The challenge of quantifying uncertainty propagation in real-world systems is rooted in the high-dimensionality of the stochastic input and the frequent lack of explicit knowledge of its probability distribution. Traditional approaches show limitations for such problems, especially when the size of the training data is limited. To address these difficulties, we have developed a general framework of constructing surrogate models on spaces of stochastic input with arbitrary probability measure irrespective of the mutual dependencies between individual components of the random inputs and the analytical form. The present Data-driven Sparsity-enhancing Rotation for Arbitrary Randomness (DSRAR) framework includes a data-driven construction of multivariate polynomial basis for arbitrary mutually dependent probability measures and a sparsity enhancement rotation procedure.
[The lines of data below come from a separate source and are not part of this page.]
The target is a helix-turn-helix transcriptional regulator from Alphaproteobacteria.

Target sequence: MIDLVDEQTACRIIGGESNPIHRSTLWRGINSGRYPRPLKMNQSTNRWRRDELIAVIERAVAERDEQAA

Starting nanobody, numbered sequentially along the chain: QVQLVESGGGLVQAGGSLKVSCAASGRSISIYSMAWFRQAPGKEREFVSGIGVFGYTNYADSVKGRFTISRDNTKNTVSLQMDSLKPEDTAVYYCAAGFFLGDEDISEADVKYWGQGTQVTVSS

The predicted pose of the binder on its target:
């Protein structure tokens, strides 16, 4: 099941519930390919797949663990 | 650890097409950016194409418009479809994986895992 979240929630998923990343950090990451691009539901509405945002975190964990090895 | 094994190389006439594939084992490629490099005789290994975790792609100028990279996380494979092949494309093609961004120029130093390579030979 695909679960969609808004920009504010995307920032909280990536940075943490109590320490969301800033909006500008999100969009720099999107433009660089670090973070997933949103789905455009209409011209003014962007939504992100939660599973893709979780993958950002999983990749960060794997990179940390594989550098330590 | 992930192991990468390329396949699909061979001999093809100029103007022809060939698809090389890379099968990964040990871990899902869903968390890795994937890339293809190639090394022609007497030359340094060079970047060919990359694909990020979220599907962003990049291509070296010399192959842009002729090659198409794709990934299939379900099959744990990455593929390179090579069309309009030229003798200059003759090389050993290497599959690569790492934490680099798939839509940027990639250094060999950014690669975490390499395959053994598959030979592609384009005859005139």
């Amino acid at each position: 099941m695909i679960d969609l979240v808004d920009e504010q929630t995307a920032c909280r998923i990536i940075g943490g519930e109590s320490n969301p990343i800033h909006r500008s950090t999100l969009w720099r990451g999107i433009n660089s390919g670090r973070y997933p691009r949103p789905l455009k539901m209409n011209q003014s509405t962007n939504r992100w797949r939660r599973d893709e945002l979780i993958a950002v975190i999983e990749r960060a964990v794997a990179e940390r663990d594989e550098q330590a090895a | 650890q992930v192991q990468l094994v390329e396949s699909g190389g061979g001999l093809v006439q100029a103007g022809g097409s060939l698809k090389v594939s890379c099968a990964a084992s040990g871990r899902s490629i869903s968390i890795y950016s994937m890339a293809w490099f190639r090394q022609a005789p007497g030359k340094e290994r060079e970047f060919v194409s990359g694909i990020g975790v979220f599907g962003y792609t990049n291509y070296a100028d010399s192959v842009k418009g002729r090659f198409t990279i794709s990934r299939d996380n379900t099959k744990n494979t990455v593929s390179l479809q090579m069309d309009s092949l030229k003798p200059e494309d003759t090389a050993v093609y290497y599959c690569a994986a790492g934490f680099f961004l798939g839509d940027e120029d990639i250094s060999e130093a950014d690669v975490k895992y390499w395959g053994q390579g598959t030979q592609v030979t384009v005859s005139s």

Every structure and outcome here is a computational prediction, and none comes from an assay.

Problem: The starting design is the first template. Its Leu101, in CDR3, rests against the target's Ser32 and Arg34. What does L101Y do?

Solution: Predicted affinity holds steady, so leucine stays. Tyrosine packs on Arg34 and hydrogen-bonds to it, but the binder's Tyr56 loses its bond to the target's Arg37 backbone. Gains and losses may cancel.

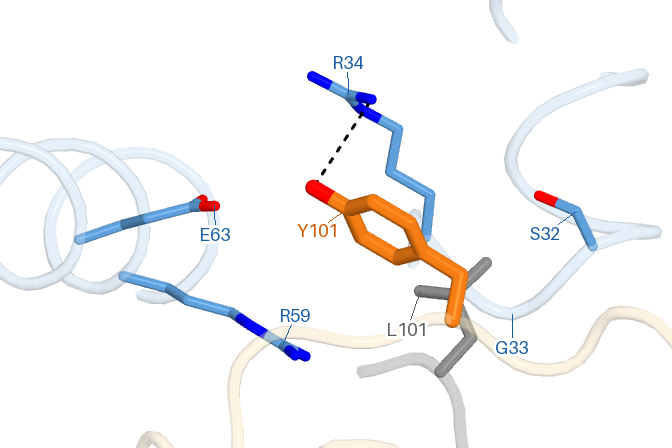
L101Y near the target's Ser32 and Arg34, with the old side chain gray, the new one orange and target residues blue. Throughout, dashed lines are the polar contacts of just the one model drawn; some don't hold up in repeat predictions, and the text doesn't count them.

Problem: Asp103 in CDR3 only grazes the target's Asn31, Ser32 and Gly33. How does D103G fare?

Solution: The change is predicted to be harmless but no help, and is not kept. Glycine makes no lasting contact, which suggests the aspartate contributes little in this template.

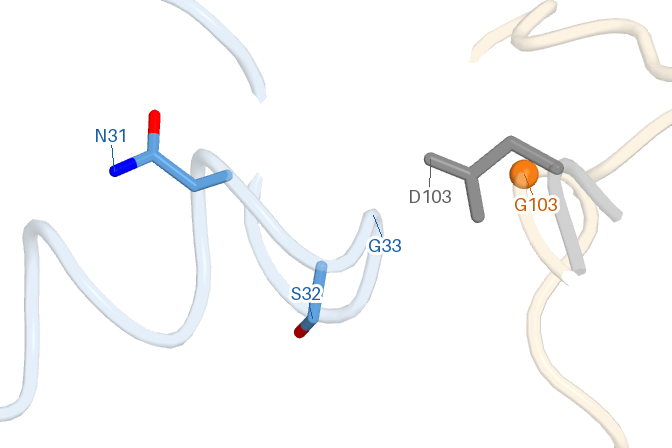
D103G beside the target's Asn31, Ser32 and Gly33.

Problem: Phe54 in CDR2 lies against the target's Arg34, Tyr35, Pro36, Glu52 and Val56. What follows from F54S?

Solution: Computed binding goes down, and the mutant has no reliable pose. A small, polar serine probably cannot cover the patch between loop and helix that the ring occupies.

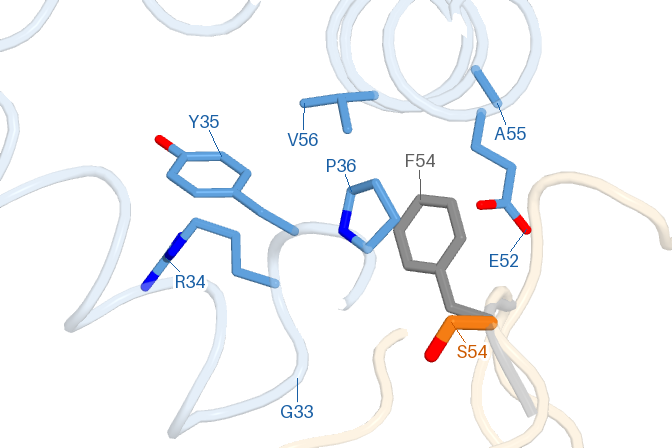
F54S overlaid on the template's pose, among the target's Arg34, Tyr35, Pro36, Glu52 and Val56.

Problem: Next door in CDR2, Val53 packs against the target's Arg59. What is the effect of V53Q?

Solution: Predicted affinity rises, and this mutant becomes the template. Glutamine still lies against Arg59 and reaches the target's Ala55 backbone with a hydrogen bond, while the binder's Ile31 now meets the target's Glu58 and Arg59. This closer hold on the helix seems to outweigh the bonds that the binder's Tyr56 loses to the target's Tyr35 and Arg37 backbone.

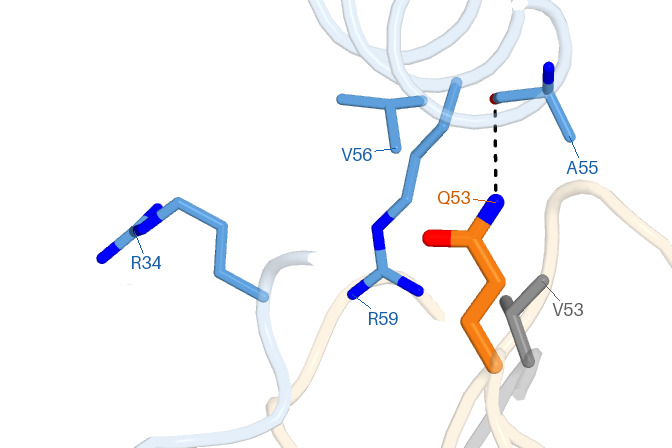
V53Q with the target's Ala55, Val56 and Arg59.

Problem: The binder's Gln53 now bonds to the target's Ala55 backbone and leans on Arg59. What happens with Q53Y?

This sparsity-enhancing rotation method was initially proposed in our previous work [1] for Gaussian density distributions, which may not be feasible for non-Gaussian distributions due to the loss of orthogonality after the rotation. To remedy such difficulties, we developed a new data-driven approach to construct orthonormal polynomials for arbitrary mutually dependent randomness, ensuring the constructed basis maintains the orthogonality/near-orthogonality with respect to the density of the rotated random vector, where directly applying the regular polynomial chaos including arbitrary polynomial chaos (aPC) [2] shows limitations due to the assumption of the mutual independence between the components of the random inputs. The developed DSRAR framework leads to accurate recovery, with only limited training data, of a sparse representation of the target functions. The effectiveness of our method is demonstrated in challenging problems such as partial differential equations and realistic molecular systems within high-dimensional (O(10)) conformational spaces where the underlying density is implicitly represented by a large collection of sample data, as well as systems with explicitly given non-Gaussian probabilistic measures.

Keywords: arbitrary randomness; compressed sensing; data-driven; mutual dependence; sparsity enhancement; uncertainty quantification.